L’allarme è già stato lanciato: il 75 per cento del suolo sul pianeta è fortemente degradato ed entro il 2050 la percentuale potrebbe raggiungere il 95 per cento costringendo 4 miliardi di persone a vivere in terre prive d’acqua. I dati emergono dal primo rapporto mondiale sul degrado del suolo condotto da Ipbes, la “piattaforma intergovernativa scientifico-politica sulla biodiversità e i servizi ecosistemici” avviata nel 2012 dall’Unep, il programma delle Nazioni Unite per l’ambiente. Un fenomeno preoccupante di cui dobbiamo tener conto anche (e non soltanto) nel giorno in cui si celebra la Giornata mondiale della Terra (Earth day) istituita il 22 aprile 1970 proprio per evidenziare l’importanza delle risorse naturali alla base della sopravvivenza sul pianeta.
“Le cause sono ovviamente tutte da ricercare nell’attività antropica dove l’uomo crea e distrugge allo stesso tempo” dichiara Francesco Peduto, Presidente del Consiglio Nazionale dei Geologi. “Ormai le criticità riguardano ampie fasce della superficie terrestre, caratterizzata da una gestione non sostenibile che, in alcuni casi, ha raggiunto dei punti di non ritorno. Non a caso, l’obiettivo 15 dell’Agenda 2030 dell’Onu è quello di proteggere, ripristinare e favorire un uso sostenibile dell’ecosistema terrestre” conclude il Presidente CNG.
Ad aumentare significativamente il ritmo di erosione del suolo è la deforestazione che è responsabile del rilascio di gran parte delle emissioni di gas a effetto serra nell’atmosfera.

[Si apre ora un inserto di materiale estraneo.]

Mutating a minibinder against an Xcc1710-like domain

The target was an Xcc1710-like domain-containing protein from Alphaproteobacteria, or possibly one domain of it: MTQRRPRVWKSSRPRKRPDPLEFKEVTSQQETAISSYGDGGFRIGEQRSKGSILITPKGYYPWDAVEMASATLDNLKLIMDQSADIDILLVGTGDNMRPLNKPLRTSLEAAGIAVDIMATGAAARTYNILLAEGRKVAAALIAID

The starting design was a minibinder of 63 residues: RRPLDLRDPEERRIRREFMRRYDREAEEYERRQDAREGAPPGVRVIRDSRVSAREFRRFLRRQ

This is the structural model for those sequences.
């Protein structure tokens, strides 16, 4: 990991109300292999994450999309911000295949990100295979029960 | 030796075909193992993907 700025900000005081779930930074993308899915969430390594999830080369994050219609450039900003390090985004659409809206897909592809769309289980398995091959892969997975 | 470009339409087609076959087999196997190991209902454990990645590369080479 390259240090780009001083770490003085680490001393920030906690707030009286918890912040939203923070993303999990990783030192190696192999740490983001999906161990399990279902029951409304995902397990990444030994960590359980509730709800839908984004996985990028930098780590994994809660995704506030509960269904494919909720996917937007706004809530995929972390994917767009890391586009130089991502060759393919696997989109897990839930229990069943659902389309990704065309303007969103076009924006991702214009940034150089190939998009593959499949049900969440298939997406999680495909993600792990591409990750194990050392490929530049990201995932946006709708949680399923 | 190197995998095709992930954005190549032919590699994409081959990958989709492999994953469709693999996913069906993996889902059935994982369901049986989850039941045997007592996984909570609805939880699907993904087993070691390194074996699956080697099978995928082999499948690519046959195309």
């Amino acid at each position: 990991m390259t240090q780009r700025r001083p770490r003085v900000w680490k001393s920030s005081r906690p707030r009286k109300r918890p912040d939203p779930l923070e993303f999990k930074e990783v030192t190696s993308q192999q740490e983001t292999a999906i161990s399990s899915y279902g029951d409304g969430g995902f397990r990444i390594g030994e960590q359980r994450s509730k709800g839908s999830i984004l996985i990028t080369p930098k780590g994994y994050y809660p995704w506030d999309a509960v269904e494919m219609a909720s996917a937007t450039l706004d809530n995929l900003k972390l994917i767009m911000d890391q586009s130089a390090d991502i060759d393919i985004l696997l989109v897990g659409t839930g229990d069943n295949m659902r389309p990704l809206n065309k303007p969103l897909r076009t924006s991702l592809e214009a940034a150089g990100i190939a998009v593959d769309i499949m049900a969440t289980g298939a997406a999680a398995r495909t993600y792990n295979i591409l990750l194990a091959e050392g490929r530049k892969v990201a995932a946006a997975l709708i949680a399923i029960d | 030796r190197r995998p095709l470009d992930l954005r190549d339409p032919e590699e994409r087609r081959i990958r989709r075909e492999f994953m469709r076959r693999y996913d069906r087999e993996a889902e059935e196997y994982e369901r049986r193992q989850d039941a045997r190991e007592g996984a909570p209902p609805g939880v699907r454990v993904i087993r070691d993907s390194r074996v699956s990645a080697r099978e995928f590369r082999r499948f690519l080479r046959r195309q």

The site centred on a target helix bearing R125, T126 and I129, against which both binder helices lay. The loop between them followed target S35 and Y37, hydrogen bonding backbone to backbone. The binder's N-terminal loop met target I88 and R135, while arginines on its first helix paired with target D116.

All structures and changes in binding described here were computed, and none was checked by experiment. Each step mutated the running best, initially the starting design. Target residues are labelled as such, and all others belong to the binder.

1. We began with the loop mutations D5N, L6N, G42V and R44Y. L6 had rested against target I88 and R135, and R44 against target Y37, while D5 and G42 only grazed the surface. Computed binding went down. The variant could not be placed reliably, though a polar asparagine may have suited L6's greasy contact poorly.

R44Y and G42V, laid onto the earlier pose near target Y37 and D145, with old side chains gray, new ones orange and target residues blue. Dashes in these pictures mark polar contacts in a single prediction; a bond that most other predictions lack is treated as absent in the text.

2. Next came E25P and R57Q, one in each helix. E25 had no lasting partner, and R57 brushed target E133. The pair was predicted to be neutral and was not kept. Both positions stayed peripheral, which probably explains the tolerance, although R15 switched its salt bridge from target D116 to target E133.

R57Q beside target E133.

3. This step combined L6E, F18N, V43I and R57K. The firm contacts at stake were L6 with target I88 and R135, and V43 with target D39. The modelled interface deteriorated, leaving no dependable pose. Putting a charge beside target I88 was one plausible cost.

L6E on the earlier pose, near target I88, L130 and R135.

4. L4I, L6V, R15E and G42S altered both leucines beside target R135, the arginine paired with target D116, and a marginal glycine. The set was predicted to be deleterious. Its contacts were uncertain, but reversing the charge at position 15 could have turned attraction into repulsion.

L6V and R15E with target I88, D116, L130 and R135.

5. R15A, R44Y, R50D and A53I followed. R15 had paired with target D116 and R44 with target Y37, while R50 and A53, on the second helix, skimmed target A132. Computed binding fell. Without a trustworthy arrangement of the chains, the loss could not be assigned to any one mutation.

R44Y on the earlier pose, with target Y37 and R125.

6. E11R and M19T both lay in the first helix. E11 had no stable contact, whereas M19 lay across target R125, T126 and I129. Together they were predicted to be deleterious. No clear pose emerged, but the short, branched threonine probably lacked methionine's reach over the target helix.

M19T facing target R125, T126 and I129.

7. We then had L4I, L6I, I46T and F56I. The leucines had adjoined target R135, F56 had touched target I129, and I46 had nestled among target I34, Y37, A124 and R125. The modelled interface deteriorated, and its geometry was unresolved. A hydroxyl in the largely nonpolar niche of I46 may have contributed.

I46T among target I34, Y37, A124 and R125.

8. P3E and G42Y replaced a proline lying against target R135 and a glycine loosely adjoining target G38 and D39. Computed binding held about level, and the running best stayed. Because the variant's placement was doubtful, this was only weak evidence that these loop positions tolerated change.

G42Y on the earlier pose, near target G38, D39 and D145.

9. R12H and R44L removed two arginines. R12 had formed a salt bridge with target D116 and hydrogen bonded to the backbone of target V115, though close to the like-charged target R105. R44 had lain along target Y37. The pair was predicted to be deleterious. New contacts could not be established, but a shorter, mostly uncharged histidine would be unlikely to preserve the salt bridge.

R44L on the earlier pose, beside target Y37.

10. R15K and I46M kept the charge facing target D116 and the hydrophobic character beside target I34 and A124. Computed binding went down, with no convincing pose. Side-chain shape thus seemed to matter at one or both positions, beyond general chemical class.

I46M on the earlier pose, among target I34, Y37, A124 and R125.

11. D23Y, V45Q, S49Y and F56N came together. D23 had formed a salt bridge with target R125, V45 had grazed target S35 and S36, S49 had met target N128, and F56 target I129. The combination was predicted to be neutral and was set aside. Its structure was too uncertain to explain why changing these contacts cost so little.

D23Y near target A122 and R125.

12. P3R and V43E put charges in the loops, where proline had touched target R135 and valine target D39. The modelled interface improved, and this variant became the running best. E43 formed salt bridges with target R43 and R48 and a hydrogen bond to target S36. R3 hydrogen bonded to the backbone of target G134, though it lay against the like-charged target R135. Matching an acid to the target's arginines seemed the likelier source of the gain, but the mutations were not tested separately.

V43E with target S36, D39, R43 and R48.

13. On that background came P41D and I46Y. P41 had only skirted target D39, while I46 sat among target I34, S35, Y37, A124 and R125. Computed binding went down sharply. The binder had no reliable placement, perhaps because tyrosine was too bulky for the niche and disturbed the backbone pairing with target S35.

La distruzione delle foreste da parte dell’uomo avrebbe molteplici conseguenze negative: innanzitutto una drastica riduzione di assorbimento di anidride carbonica; repentini e continui cambiamenti climatici; una perdita della biodiversità ed estinzione di numerose specie vegetali e animali oltre che un considerevole aumento dei rischi idrogeologici.